[Records from a dataset]
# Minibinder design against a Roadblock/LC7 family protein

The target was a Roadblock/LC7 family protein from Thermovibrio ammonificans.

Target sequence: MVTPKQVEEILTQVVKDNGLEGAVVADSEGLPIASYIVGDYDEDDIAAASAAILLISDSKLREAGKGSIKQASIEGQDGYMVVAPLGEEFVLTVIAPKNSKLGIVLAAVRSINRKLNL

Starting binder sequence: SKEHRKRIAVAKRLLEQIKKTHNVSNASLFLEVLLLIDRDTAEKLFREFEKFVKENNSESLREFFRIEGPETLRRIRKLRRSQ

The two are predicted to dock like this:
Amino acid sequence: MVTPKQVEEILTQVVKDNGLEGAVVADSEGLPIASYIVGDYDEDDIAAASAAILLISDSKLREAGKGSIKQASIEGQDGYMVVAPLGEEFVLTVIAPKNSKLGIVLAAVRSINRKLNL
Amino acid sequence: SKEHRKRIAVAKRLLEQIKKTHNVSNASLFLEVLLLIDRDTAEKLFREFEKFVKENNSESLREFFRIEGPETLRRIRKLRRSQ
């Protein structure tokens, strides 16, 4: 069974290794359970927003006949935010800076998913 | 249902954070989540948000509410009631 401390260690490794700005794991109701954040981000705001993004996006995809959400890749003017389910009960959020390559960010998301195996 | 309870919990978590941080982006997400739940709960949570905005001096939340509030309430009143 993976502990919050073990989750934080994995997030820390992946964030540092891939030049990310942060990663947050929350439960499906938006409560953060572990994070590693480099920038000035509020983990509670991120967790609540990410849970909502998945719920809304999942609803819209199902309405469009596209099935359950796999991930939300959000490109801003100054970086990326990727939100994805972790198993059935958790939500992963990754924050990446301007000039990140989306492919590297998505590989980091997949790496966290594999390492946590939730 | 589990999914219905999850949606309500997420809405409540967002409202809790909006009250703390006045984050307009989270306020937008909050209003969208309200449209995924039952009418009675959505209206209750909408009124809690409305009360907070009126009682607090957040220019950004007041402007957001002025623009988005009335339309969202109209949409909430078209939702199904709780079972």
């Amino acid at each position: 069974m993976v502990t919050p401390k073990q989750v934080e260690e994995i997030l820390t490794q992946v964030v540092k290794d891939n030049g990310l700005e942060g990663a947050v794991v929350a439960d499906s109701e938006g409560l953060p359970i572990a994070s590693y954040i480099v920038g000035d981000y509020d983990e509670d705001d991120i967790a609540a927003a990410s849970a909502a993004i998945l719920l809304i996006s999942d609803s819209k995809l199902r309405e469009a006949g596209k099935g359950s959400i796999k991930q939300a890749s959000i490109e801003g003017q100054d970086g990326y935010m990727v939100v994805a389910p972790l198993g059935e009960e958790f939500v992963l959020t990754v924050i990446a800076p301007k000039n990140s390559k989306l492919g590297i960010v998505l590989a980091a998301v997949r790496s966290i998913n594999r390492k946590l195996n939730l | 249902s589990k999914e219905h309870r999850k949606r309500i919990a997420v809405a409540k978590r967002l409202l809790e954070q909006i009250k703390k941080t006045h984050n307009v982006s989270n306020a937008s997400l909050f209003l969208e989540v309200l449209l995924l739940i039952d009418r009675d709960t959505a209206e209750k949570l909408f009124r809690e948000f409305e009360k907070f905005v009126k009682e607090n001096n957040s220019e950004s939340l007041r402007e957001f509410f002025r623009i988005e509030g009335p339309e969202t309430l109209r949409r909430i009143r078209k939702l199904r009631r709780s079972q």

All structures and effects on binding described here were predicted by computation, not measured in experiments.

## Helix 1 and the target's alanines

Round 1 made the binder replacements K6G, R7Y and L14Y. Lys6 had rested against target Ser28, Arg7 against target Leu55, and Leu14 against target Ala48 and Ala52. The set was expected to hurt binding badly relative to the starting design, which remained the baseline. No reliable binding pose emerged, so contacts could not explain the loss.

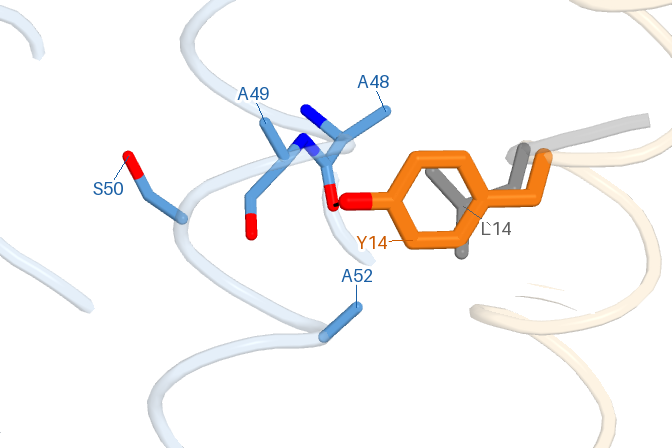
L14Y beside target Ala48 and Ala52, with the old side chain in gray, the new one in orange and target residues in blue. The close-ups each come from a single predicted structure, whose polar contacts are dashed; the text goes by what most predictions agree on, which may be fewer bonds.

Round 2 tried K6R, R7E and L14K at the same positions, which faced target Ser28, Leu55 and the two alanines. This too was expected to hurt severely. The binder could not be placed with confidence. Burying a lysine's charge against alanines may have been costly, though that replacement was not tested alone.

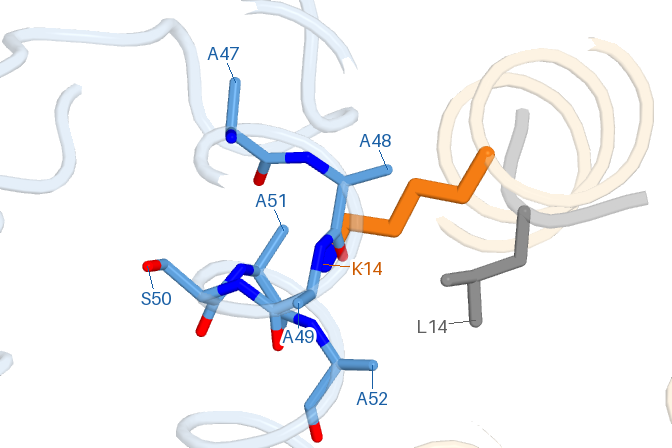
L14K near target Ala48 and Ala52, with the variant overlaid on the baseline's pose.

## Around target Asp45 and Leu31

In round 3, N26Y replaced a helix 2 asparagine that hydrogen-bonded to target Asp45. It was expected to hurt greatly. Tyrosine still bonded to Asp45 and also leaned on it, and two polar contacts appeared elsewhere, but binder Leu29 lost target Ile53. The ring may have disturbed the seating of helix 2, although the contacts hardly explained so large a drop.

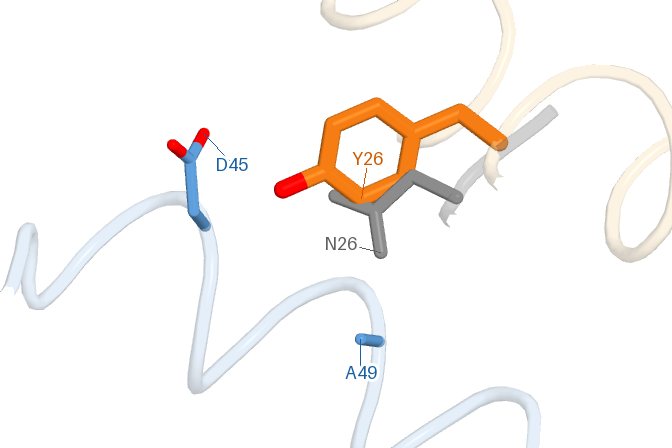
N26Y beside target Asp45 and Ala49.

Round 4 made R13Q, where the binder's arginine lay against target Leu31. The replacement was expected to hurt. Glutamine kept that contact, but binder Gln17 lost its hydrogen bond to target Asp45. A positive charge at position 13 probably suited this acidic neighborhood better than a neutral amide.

> _EXERCISE GOAL_
Copy task for the entries above: every line with the string "design".

> _ANSWER BOX_
# Minibinder design against a Roadblock/LC7 family protein
Round 1 made the binder replacements K6G, R7Y and L14Y. Lys6 had rested against target Ser28, Arg7 against target Leu55, and Leu14 against target Ala48 and Ala52. The set was expected to hurt binding badly relative to the starting design, which remained the baseline. No reliable binding pose emerged, so contacts could not explain the loss.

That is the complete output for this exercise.